Whereas avatar therapy aims to suppress the voices in order to improve patients’ lives, Grant aims to change how they live their lives — and perhaps the voices will change as a result.
For some people, as they find a new job or build relationships, “the voice becomes less negative. And sometimes, it even becomes positive,” Grant said. “The voice is largely coming from beliefs that people have about themselves.”
Focusing on living life and staying occupied is partly how mental health advocate Myrick lives with her diagnoses, not by addressing the voices directly.

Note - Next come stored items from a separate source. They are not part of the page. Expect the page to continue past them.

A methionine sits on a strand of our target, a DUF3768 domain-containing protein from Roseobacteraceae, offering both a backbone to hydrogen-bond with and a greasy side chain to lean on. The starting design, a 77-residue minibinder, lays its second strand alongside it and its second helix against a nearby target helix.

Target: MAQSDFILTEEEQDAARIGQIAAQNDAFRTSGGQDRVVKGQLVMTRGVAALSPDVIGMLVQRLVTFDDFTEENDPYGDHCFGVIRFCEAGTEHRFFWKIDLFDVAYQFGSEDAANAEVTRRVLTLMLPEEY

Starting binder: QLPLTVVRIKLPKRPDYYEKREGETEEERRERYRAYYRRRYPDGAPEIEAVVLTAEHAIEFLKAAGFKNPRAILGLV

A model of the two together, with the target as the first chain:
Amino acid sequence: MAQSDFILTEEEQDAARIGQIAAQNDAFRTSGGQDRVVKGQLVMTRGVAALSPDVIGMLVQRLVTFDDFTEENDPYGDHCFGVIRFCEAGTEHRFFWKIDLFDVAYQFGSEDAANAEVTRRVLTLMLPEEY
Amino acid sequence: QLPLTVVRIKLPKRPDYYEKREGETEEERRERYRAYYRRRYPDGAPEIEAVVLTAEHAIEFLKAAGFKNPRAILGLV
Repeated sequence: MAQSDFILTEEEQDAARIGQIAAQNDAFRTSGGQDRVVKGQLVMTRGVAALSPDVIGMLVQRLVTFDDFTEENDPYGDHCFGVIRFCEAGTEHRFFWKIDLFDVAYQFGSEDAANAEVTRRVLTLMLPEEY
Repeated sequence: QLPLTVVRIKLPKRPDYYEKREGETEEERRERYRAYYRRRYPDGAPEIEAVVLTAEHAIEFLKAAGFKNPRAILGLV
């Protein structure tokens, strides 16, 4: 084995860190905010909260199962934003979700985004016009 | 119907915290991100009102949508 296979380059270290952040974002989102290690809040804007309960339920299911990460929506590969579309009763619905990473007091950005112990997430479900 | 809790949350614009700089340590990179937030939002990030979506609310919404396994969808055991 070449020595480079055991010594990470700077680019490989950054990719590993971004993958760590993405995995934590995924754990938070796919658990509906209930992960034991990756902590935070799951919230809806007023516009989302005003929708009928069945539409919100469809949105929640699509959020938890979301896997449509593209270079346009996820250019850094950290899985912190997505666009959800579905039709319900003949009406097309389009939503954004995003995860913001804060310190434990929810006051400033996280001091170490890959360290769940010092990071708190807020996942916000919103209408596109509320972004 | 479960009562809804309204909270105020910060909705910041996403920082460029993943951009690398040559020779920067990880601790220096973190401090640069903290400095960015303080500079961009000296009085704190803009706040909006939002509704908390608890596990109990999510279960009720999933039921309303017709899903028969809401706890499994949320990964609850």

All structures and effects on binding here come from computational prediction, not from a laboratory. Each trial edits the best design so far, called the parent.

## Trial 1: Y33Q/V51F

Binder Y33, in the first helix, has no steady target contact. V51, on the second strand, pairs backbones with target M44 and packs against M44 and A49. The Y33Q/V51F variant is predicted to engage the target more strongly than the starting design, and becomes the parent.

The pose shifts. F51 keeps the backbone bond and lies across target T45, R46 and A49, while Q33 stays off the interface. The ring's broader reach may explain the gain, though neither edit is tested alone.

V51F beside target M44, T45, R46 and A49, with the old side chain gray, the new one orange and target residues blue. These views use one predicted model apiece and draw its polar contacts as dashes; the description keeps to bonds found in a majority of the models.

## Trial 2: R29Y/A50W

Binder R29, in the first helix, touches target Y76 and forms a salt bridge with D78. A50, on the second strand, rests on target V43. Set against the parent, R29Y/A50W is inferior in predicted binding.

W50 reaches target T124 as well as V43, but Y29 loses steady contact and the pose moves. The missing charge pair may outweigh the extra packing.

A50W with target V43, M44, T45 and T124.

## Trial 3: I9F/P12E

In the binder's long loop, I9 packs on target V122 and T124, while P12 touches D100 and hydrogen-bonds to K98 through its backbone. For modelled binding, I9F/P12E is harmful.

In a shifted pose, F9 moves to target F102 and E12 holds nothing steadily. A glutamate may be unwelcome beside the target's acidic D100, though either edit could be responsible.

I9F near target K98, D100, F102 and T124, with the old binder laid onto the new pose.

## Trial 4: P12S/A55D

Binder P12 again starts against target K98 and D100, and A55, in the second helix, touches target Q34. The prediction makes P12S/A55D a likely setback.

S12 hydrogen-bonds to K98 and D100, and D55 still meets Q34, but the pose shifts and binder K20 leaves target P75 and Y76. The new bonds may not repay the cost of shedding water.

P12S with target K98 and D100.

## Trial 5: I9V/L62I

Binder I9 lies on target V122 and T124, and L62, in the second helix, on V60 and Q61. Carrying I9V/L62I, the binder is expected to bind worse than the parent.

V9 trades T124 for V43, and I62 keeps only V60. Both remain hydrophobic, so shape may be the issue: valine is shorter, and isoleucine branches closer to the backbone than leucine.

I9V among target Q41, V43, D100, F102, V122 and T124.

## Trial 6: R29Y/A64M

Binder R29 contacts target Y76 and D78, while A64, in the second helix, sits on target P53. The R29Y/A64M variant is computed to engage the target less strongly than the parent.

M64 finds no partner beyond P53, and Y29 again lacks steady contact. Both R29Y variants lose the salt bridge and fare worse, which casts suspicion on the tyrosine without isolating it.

“I find that really focusing in on work and things that keep my mind super busy, engaged, challenged is far more beneficial for me,” she said.
The avatar treatment is not for everyone, as Craig said. For example, a number of people who have symptoms for the first time will no longer hear voices after conventional treatment, he said. The patients in his study had had symptoms for about 20 years on average.
Moreover, people must want to get rid of their voices — and many don’t, experts say. Sometimes, voices can be pleasant or helpful. Sometimes, a voice can be that of a loved one who died.
Myrick remembers one experience that changed the way she thought about the voices. Sitting in work one day, she began to hear angels singing. This was new, so she called her psychiatrist.
“It wasn’t distracting, but it definitely wasn’t in the kitchen,” she said.
Her psychiatrist asked why she was calling him. “Because I’m hearing angels,” she said.
“Are they bothering you?” he asked. Not at all. In fact, they were singing quite prettily, she told him.
If it wasn’t bothering Myrick, hearing voices wasn’t a problem on its own, he said.
Her psychiatrist recommended she hang up the phone and get back to work. Let the angels sing.